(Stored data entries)
[Start of section]

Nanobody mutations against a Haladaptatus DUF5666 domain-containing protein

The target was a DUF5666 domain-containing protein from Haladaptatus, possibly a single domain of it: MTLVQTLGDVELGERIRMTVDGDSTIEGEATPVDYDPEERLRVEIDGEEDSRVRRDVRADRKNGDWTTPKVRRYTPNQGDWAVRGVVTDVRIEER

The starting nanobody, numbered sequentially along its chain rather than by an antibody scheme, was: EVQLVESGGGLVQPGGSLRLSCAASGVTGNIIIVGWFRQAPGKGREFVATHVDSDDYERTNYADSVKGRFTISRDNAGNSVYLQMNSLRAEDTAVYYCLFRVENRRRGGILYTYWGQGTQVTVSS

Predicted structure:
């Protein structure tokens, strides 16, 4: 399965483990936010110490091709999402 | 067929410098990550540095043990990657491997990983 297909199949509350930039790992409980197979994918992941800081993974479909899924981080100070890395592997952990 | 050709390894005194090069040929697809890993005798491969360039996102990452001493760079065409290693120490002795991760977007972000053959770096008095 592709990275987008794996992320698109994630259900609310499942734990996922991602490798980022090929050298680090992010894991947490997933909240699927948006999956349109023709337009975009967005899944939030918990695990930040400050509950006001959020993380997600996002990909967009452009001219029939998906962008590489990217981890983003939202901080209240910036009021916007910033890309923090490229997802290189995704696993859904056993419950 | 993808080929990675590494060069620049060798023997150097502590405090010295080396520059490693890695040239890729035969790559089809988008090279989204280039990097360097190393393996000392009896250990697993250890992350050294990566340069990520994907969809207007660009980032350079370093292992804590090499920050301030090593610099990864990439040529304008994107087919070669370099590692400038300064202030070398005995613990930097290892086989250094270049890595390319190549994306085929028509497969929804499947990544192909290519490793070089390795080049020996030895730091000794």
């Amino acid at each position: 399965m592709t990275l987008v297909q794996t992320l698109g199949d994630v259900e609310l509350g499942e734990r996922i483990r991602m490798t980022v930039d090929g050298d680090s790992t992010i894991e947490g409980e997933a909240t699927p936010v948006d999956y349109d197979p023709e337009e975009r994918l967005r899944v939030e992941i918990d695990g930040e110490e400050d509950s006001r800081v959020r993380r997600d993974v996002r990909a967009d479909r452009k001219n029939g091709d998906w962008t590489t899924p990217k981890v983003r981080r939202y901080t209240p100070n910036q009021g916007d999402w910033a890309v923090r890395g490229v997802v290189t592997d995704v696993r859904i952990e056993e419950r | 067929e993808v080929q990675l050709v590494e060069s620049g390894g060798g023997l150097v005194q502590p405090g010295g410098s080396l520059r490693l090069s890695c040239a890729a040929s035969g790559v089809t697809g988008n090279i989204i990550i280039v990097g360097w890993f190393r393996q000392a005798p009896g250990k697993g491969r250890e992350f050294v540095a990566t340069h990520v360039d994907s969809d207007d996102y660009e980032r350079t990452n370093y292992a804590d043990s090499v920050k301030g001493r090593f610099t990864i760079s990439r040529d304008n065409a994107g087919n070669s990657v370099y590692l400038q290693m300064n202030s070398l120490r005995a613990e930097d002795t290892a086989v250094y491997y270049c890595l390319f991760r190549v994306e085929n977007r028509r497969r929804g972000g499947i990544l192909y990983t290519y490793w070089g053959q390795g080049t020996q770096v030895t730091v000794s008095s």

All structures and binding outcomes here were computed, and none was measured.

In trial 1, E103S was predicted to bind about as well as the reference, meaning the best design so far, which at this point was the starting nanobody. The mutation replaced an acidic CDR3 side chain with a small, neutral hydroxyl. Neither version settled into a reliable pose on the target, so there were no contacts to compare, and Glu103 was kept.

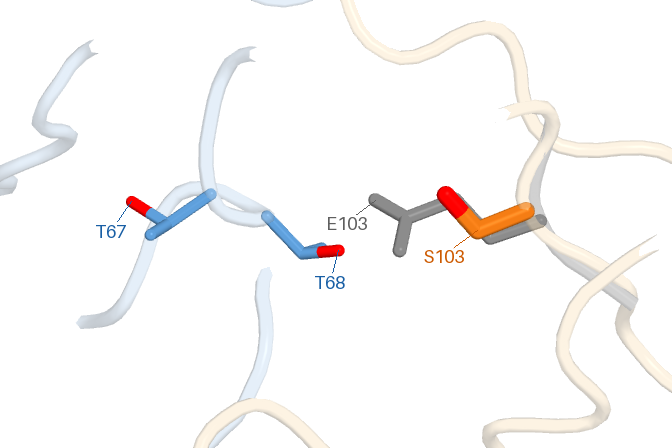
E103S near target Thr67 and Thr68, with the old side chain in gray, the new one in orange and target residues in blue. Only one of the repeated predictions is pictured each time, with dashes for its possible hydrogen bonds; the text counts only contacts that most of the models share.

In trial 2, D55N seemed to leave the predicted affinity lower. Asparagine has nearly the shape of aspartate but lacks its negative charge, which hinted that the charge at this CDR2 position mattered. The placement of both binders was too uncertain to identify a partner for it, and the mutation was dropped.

[End of section]

WORK TO BE COMPLETED →
Wherever a line holds the word "with", copy that line out of the entries above.

ANSWER TO THIS PROBLEM →
In trial 1, E103S was predicted to bind about as well as the reference, meaning the best design so far, which at this point was the starting nanobody. The mutation replaced an acidic CDR3 side chain with a small, neutral hydroxyl. Neither version settled into a reliable pose on the target, so there were no contacts to compare, and Glu103 was kept.
E103S near target Thr67 and Thr68, with the old side chain in gray, the new one in orange and target residues in blue. Only one of the repeated predictions is pictured each time, with dashes for its possible hydrogen bonds; the text counts only contacts that most of the models share.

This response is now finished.